The muffins and Starbucks coffee were a hit. I believe one nurse’s comment was, “You’re hired!” If only…

So the next time I walk onto a hospital unit in uniform, it will be as an RN. Now THAT’s a terrifying thought. Do I feel ready? Hell to the NO.

Is that normal? Absolutely. After all, the NCLEX is assessing our “minimal competence” to be a nurse. If I hear that one more time from a professor, I think I will need an emesis basin. I am expecting to feel completely lost and overwhelmed on Day 1. Probably til the end of Year 1. But that’s okay. It’s part of the journey. I’ll muddle through and come out on the other end with a lot of learning experiences (and a lot of great stories for this blog).

My last few days at clinical were spent caring for a kiddo with an immune deficiency disorder. I cared for him a lot throughout my rotation, and I have to say he was just about the cutest little guy ever.

It breaks my heart because there seem to be miscommunications along the way. I don’t think they’ve purposely lied, but they certainly haven’t been upfront about his situation. They’ve just micro-managed each setback with new procedures, and new medications, and new transfusions, without thinking about the big picture.

Part of the reason it bothers me so much is because it’s eerily familiar. It reminds me a little too much of my family’s own experience with an oncologist who wouldn’t go there and say the words “Your dad is dying.” Our nurse was the one who spoke up, the morning before he went into a coma. So I know there’s a little counter-transference going on and I have to be careful about not taking this case personally.

But it’s also the exact reason I want to do peds palliative care. So I can advocate for kiddos before it’s too late. Most pediatric patients who wind up in hospice are only there for a few weeks or days or hours, because people wait so long and the kids suffer for WAY too long.

I also want to advocate for palliative care not only being about the end of life. “Palliative” means to alleviate suffering. Sick children suffer way before they die.
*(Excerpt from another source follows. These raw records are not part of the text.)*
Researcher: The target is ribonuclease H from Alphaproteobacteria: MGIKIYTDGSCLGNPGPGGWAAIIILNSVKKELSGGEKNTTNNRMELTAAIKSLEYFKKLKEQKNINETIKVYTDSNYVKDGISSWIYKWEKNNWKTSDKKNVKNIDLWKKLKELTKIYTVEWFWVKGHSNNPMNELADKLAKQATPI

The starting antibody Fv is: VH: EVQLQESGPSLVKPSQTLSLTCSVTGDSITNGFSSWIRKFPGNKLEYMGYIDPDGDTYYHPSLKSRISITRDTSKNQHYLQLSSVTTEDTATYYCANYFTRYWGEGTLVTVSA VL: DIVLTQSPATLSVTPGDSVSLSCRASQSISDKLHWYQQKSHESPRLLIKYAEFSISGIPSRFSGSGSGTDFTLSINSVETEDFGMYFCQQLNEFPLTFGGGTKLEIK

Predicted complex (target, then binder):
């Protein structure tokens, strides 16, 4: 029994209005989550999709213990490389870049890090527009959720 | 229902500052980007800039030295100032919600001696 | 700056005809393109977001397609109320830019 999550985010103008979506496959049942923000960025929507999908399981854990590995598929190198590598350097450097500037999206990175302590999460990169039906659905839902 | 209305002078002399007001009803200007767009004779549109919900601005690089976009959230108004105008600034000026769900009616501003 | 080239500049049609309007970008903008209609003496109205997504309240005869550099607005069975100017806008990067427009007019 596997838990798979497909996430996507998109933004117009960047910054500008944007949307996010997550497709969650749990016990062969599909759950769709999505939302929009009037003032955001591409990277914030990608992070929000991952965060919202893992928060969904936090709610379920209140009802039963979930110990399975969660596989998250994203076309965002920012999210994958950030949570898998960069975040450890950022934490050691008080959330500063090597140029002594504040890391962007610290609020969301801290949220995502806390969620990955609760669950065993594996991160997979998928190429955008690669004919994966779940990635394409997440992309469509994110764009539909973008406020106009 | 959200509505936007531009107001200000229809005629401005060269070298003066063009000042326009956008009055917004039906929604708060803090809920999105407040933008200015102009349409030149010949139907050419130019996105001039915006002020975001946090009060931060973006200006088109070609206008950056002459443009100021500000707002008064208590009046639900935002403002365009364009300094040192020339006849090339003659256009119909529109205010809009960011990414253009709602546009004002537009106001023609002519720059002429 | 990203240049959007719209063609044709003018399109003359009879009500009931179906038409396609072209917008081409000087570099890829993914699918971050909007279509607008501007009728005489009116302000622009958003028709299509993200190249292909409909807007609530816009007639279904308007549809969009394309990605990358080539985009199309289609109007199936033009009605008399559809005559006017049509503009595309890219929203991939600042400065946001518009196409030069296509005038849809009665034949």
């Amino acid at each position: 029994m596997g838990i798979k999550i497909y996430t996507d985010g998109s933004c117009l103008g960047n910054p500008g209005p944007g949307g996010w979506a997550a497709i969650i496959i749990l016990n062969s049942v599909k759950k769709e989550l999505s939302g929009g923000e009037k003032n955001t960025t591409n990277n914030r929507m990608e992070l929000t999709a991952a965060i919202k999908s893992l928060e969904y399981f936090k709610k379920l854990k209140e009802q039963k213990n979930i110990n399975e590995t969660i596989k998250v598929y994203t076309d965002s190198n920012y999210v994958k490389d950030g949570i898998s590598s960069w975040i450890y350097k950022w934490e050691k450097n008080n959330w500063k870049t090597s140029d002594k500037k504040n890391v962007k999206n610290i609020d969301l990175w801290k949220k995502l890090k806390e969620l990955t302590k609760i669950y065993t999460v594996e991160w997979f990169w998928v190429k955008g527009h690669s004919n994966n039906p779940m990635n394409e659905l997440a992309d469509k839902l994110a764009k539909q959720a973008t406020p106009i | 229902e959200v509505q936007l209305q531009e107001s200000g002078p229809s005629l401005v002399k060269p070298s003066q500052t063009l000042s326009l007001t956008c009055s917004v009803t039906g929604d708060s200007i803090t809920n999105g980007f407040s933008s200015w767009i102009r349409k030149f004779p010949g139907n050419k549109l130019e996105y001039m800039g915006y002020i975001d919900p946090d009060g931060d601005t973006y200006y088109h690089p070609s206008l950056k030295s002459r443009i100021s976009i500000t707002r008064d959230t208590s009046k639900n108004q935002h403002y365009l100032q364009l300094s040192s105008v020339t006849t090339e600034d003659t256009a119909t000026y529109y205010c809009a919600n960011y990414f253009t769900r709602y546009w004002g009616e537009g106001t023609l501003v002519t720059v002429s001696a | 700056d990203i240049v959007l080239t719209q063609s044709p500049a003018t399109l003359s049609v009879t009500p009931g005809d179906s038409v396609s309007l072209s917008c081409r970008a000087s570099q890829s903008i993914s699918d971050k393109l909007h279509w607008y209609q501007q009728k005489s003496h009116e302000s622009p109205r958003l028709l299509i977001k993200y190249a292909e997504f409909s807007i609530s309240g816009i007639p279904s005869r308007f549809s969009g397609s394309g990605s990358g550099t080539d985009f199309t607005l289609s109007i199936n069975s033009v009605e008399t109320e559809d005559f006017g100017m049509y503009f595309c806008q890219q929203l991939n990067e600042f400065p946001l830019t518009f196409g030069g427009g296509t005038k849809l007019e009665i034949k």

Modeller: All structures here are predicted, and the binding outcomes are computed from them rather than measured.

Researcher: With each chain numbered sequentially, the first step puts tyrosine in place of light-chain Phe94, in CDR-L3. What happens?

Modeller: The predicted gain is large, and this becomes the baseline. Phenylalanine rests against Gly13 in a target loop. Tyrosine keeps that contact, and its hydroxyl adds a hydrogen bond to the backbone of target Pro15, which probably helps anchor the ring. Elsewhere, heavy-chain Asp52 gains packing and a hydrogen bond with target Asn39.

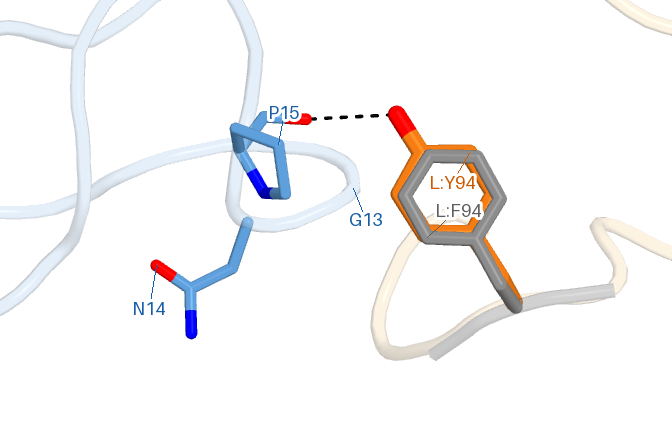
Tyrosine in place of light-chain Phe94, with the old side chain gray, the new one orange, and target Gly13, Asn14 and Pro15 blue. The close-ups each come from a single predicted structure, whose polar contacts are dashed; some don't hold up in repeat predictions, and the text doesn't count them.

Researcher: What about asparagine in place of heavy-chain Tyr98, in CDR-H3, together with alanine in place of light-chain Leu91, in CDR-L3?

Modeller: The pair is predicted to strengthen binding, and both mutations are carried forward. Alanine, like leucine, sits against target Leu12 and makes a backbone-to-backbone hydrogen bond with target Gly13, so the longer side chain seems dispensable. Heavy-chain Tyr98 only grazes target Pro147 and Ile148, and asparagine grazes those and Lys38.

So why not involve palliative care experts at the time of diagnosis, and address symptom and pain management from the beginning, regardless of whether the story ends in cure or death? It’s time to debunk the myth that palliative care equals hospice.

It’s also time to contest the notion that hospice equals “giving up.”

It’s not a battle you win or lose, folks. It’s the circle of life. We are born, we live, we die. Sometimes the journeys are shorter than we want them to be. It’s tragic, and unfair and oh so painful. But taking care of the people we love, helping them not to suffer and letting them die where they want, surrounded by the people they love, is not giving up. It’s showing how much they mean to us.

I’ll get off my soapbox now. But I’m fired up and I’m more committed than ever to the path I’ve begun to travel.